►

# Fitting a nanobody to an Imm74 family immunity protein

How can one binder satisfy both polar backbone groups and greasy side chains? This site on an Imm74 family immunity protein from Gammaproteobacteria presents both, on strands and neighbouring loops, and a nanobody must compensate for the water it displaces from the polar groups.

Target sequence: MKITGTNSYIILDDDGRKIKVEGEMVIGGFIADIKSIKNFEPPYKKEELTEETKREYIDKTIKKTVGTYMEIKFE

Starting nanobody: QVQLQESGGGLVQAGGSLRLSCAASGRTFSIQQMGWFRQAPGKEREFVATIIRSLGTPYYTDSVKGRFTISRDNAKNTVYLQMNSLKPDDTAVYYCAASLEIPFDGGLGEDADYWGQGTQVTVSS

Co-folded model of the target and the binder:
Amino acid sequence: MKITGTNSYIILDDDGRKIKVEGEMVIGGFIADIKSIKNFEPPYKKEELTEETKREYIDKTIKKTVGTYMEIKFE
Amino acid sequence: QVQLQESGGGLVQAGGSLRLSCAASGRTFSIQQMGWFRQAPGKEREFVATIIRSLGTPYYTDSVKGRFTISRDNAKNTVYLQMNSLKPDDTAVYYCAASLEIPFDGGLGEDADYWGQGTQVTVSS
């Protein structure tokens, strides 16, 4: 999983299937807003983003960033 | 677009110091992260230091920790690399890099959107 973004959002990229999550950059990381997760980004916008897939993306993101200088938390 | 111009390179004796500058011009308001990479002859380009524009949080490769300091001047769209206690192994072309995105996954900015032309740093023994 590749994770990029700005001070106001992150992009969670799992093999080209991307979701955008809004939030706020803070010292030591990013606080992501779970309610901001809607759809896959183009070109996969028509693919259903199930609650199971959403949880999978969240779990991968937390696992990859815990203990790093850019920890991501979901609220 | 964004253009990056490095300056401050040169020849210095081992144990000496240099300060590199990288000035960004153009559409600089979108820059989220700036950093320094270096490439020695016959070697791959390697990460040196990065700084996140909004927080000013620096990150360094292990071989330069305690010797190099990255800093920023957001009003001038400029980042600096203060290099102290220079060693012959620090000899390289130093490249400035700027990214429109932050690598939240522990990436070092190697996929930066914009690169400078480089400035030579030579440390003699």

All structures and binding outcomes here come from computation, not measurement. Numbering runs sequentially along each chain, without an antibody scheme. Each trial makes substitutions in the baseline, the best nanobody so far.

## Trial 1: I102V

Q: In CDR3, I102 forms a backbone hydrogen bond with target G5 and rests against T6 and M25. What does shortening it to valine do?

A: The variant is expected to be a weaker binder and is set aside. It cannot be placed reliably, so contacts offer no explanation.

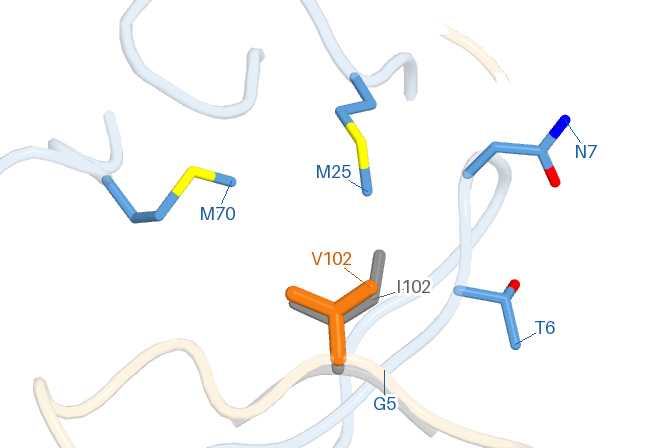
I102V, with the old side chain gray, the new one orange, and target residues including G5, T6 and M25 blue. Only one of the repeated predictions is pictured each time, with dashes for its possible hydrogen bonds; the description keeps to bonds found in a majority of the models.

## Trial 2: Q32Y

◄

## Problem details
If a line in the records above includes the string "hydrogen", copy it.

## Answer below
Q: In CDR3, I102 forms a backbone hydrogen bond with target G5 and rests against T6 and M25. What does shortening it to valine do?
I102V, with the old side chain gray, the new one orange, and target residues including G5, T6 and M25 blue. Only one of the repeated predictions is pictured each time, with dashes for its possible hydrogen bonds; the description keeps to bonds found in a majority of the models.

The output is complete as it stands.